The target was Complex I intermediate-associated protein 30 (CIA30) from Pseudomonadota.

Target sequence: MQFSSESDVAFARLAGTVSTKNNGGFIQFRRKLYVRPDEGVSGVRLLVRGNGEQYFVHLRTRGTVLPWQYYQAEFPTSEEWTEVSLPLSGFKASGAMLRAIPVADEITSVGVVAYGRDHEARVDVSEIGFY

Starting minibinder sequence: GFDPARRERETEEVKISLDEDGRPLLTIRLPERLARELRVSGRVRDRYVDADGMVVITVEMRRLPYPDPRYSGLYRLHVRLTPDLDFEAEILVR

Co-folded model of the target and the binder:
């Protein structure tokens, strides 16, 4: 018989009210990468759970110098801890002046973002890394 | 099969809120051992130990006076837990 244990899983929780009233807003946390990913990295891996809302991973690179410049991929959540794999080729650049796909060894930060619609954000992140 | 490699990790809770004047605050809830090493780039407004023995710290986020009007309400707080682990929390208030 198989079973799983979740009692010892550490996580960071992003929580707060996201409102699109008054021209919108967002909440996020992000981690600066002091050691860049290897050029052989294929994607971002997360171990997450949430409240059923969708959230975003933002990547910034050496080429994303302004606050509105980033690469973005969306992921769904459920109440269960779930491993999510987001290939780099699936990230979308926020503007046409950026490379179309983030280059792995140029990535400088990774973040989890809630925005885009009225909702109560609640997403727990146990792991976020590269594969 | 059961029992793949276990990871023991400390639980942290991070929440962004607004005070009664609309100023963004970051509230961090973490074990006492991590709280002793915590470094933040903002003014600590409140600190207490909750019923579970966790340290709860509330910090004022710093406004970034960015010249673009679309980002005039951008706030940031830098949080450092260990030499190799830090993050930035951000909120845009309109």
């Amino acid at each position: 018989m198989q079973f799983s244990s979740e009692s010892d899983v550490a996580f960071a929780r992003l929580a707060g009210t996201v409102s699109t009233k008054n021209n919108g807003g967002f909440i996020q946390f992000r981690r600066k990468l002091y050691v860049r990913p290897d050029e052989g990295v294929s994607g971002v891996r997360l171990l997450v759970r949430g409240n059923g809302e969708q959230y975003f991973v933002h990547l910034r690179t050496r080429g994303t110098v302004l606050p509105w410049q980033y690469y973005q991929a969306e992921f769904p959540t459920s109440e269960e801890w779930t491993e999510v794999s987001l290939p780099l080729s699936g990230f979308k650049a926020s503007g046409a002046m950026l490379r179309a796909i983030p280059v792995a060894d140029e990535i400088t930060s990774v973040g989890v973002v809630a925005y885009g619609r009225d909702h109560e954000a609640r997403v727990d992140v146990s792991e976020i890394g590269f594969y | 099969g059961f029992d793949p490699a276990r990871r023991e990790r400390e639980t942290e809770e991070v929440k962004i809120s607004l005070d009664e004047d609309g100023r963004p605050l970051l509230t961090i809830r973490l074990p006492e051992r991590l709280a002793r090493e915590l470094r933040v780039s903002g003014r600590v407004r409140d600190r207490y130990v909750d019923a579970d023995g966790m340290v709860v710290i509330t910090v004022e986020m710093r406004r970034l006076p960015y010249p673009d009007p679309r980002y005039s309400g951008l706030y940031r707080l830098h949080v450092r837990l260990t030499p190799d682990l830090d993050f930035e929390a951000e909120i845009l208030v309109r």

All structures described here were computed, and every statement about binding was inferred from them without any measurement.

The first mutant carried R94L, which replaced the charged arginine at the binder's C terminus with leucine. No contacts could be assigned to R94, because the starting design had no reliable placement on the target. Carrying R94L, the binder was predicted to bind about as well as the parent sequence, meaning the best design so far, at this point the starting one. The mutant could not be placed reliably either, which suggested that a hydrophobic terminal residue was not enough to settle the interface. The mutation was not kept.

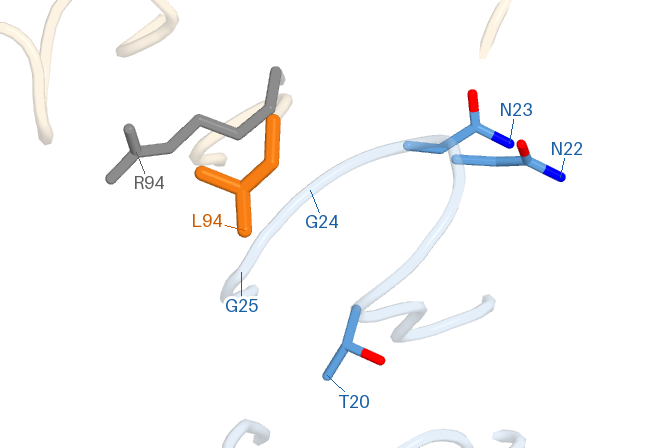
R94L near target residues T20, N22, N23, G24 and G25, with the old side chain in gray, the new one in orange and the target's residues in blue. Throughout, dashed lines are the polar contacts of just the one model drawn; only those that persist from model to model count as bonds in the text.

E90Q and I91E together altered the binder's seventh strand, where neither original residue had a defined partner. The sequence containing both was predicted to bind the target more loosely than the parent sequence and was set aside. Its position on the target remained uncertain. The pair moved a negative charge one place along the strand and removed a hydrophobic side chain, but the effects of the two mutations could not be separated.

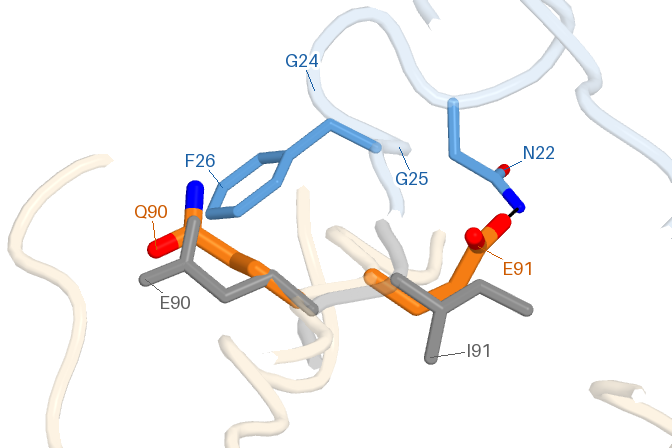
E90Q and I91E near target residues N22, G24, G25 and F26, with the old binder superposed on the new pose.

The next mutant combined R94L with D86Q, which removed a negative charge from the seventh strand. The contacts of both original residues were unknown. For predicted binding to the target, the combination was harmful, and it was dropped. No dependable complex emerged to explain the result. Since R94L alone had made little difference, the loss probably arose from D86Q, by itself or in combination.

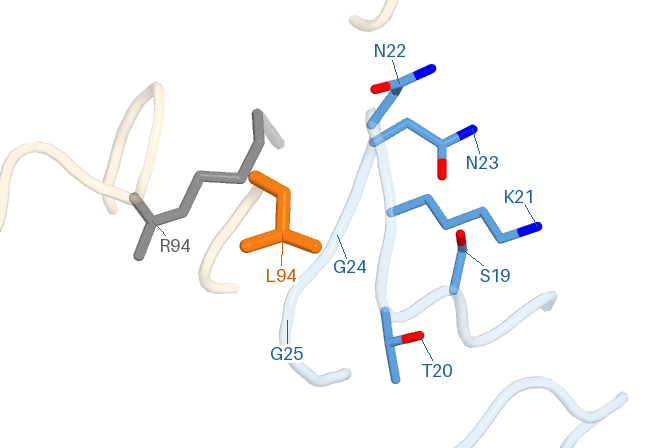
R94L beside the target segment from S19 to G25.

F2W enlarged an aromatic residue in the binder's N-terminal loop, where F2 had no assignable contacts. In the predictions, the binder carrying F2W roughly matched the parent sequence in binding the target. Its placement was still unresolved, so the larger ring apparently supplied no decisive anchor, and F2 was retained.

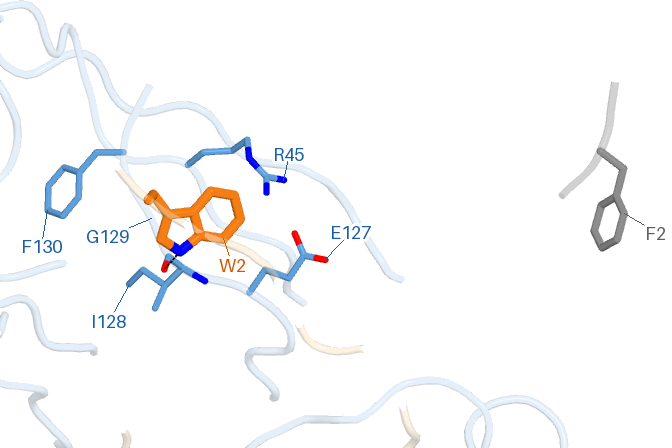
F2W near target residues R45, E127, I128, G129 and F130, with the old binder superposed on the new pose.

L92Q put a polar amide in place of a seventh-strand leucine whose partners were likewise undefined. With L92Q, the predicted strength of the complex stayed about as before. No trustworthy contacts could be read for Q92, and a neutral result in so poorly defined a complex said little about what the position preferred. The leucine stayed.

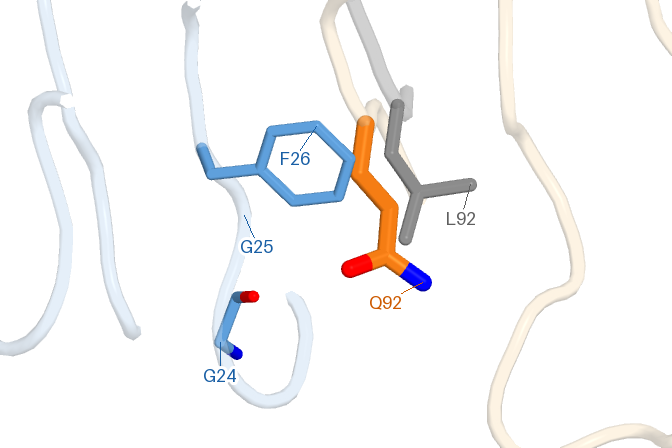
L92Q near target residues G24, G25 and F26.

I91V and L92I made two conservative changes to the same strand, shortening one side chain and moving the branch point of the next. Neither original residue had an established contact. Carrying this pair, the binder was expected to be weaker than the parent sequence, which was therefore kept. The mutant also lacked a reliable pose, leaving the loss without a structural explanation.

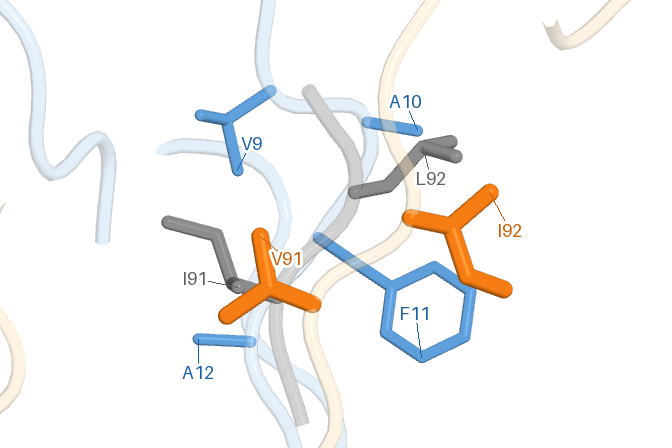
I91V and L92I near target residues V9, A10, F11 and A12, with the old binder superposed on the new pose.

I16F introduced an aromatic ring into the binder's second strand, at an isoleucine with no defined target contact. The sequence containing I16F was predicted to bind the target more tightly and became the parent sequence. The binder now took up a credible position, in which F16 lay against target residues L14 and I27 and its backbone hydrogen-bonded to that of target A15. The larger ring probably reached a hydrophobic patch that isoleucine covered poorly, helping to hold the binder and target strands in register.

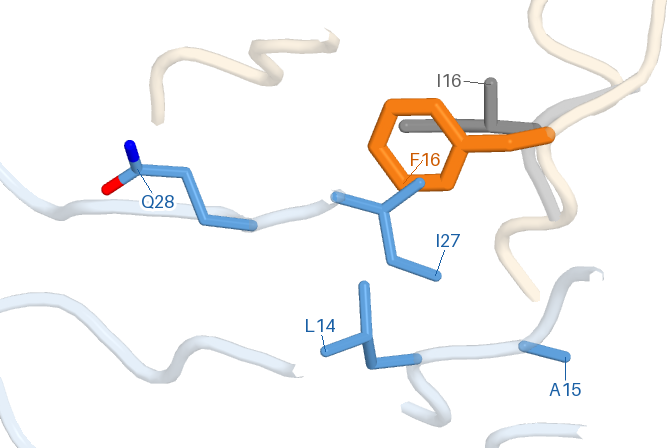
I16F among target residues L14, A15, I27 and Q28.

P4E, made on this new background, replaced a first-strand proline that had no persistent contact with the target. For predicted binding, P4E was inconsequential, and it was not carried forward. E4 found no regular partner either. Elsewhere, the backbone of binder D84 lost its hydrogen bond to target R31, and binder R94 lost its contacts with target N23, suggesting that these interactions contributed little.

**Exercise objective**: Apply a filter to the listing above so that only lines with "pair" are kept, and copy those lines.

**Response**:
E90Q and I91E together altered the binder's seventh strand, where neither original residue had a defined partner. The sequence containing both was predicted to bind the target more loosely than the parent sequence and was set aside. Its position on the target remained uncertain. The pair moved a negative charge one place along the strand and removed a hydrophobic side chain, but the effects of the two mutations could not be separated.
I91V and L92I made two conservative changes to the same strand, shortening one side chain and moving the branch point of the next. Neither original residue had an established contact. Carrying this pair, the binder was expected to be weaker than the parent sequence, which was therefore kept. The mutant also lacked a reliable pose, leaving the loss without a structural explanation.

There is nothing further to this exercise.